How do you think that doulas and midwives can support each other better?
They should try to see each other socially: have tea or go to a pub together and see if they can improve the situation in a way that works for each of them. I’m not sure there’s any way to generalise about this relationship.
What is the ultimate support you can give a woman when she is birthing?
To be with her and let her know that what she’s feeling is part of the physiological process and give her feedback (if she wants it) about how it’s going. Sometimes the best thing is to let her go on with it and keep her from being interrupted when she’s doing well.
How do you enable women to enjoy and welcome the rawness of birth rather than fear it?
I sometimes remind them to enjoy the pauses between contractions that they might not be noticing and appreciating. I try to do what makes them grateful.
What is the most significant personal development you have experienced as a result of serving women?
It’s been a privilege to learn how mind and body affect each other.
What is your favourite self-care tip?
I exercise every day.
What is your guilty pleasure when you’re not working?
I seem to be able to find pleasure in activities that don’t cause me to feel guilty.
What gives you the greatest joy in attending women during labour?
That comes when a healthy baby arrives to parents who wanted that baby very much and worked together in a way that made them appreciate each other at a deeper level than they had imagined possible.
Ina May Gaskin, MA, CPM, PhD(Hon.) is founder and director of the Farm Midwifery Center, located near Summertown, Tennessee. Founded in 1971, by 2011, the Farm Midwifery Center had handled approximately 3000 births, with remarkably good outcomes. Ms. Gaskin herself has attended more than 1200 births. She is author of Spiritual Midwifery , now in its fourth edition. For twenty-two years she published Birth Gazette , a quarterly covering health care, childbirth and midwifery issues. Ina May’s Guide to Childbirth was released in 2003 by Bantam/Dell, a division of Random House and has been translated into Italian, Slovenian, German, and French. Ina May’s Guide to Breastfeeding was published in 2009 by Bantam/Dell, and her newest book, Birth Matters: A Midwife’s Manifesta , was published in 2011.
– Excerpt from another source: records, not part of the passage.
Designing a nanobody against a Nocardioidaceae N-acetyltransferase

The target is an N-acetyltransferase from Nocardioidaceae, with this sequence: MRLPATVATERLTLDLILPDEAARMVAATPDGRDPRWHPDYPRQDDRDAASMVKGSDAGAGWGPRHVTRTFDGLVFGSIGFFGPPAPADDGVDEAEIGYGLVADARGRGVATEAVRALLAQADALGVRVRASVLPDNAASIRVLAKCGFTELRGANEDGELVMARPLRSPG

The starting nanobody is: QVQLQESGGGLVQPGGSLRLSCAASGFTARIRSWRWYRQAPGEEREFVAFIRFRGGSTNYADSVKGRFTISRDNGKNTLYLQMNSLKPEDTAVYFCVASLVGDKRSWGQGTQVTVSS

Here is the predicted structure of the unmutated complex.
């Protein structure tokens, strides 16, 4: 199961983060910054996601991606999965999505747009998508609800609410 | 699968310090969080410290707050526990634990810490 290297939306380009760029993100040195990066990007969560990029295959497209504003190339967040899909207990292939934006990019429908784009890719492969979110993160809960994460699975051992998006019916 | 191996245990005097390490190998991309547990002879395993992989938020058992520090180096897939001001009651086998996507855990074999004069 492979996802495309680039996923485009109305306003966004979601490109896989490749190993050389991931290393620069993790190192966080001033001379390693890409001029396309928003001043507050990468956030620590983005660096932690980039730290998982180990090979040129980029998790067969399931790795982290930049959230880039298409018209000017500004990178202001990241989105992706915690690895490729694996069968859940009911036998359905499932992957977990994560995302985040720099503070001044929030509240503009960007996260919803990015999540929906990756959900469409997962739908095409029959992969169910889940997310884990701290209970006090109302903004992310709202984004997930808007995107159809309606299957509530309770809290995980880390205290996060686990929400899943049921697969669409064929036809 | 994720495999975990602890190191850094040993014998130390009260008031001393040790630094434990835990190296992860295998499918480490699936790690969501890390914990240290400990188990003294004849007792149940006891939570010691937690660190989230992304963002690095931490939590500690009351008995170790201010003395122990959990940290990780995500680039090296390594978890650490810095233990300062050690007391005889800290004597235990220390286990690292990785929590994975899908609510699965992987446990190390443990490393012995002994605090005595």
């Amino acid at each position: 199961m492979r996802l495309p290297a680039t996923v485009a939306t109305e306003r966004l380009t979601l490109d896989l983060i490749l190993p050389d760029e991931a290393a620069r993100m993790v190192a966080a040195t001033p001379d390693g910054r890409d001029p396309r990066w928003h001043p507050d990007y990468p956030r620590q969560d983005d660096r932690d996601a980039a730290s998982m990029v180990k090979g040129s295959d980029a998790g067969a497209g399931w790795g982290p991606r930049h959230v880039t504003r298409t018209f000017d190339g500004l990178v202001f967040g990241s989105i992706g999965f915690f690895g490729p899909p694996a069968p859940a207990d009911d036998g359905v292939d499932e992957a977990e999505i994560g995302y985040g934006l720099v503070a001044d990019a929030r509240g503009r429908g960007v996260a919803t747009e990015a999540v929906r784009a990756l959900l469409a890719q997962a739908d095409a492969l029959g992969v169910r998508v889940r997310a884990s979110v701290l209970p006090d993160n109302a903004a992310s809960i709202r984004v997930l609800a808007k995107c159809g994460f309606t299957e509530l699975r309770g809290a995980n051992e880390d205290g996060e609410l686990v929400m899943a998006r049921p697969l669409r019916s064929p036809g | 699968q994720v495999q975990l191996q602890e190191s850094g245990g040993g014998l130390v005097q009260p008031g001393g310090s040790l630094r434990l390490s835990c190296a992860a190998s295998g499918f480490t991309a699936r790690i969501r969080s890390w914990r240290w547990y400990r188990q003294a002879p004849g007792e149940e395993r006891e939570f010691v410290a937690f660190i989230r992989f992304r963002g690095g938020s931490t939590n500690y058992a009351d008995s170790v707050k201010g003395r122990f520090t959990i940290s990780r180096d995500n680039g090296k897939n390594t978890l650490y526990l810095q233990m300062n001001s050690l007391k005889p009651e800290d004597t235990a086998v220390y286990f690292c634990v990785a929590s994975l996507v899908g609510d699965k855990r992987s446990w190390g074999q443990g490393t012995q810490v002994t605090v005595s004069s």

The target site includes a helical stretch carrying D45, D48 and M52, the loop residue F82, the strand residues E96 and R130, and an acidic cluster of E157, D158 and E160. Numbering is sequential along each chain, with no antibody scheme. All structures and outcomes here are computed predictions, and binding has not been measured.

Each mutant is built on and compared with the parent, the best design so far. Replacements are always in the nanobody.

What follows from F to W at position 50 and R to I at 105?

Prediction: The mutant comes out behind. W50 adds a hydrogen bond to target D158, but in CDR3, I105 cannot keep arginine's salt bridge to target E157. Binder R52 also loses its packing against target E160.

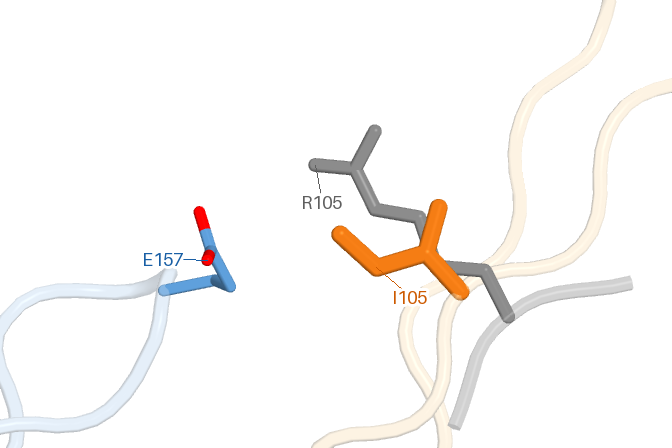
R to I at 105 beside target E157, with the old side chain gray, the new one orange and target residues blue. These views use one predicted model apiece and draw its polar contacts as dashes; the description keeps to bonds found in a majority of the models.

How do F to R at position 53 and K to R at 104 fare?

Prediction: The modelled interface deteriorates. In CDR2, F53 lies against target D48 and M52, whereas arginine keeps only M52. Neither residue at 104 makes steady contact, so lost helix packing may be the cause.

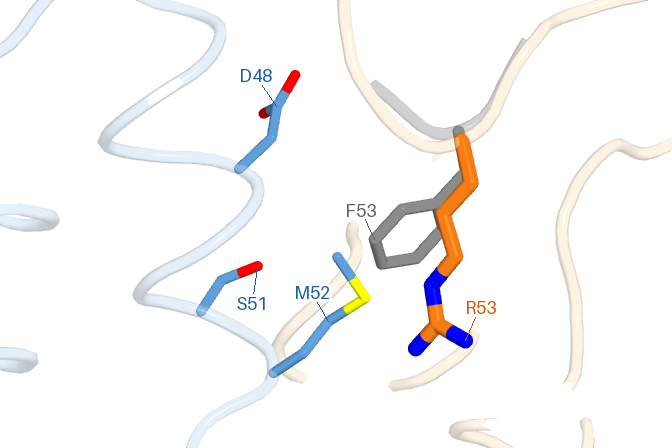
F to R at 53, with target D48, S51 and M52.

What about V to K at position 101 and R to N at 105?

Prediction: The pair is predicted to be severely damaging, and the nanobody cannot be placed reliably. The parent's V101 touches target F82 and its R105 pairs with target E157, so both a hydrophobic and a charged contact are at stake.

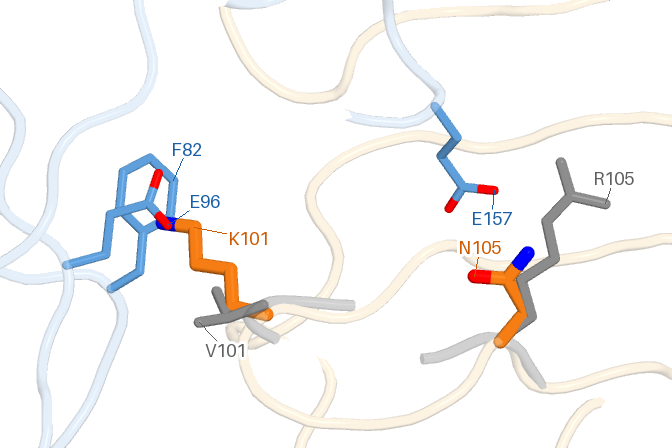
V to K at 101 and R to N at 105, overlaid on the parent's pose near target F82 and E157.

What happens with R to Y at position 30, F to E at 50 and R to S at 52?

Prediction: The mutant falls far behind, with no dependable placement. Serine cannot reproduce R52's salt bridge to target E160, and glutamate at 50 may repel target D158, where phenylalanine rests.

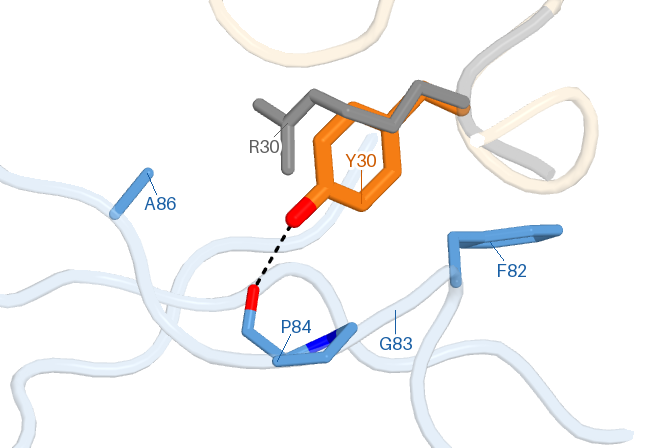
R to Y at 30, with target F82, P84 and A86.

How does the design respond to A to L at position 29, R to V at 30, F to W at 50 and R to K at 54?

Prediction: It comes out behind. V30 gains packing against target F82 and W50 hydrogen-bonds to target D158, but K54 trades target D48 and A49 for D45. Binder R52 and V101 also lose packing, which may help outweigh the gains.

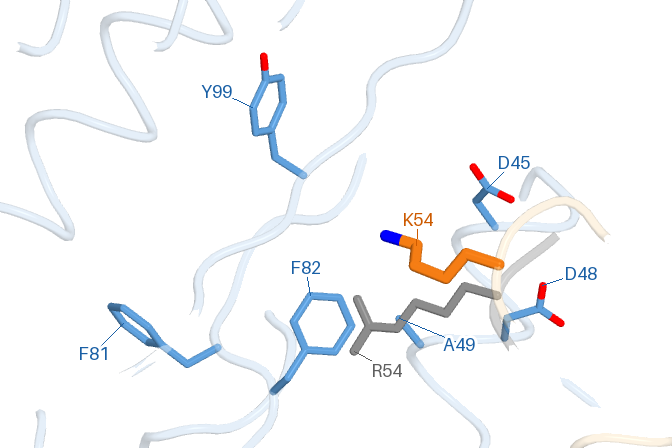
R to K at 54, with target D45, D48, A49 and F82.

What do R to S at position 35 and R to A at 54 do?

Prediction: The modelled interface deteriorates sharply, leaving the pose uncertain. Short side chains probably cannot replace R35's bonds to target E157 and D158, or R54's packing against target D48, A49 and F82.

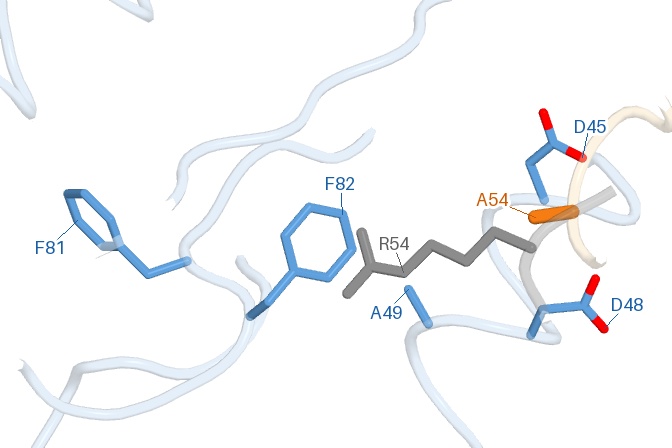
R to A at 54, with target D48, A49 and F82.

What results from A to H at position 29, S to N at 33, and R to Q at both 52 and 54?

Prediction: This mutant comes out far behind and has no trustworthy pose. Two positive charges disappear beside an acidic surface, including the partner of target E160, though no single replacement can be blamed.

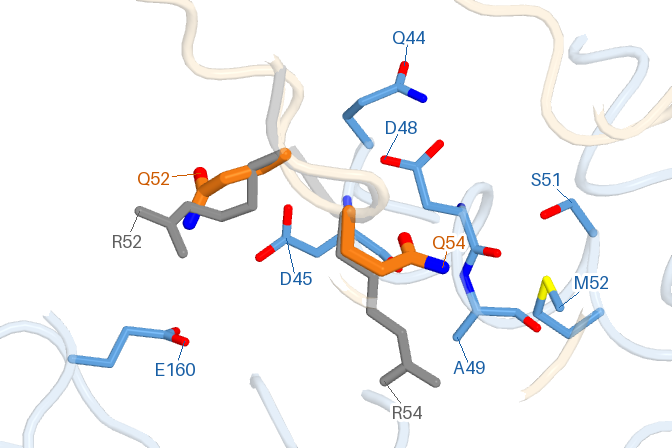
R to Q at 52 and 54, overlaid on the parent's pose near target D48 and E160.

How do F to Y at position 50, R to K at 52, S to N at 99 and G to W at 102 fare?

She has lectured all over the world at midwifery conferences and at medical schools, both to students and to faculty. She was President of Midwives’ Alliance of North America from 1996 to 2002. In 1997, she received the ASPO/Lamaze Irwin Chabon Award and the Tennessee Perinatal Association Recognition Award. In 2003 she was chosen as Visiting Fellow of Morse College, Yale University. In 2009, she was conferredw with the title of Honorary Doctor by the Faculty of Health and Human Sciences of Thames Valley University in London, England. In 2011, she was chosen as one of four recipients of the Right Livelihood Award (also known as the Alternative Nobel Prize), given in an award ceremony before the Swedish Parliament in Stockholm.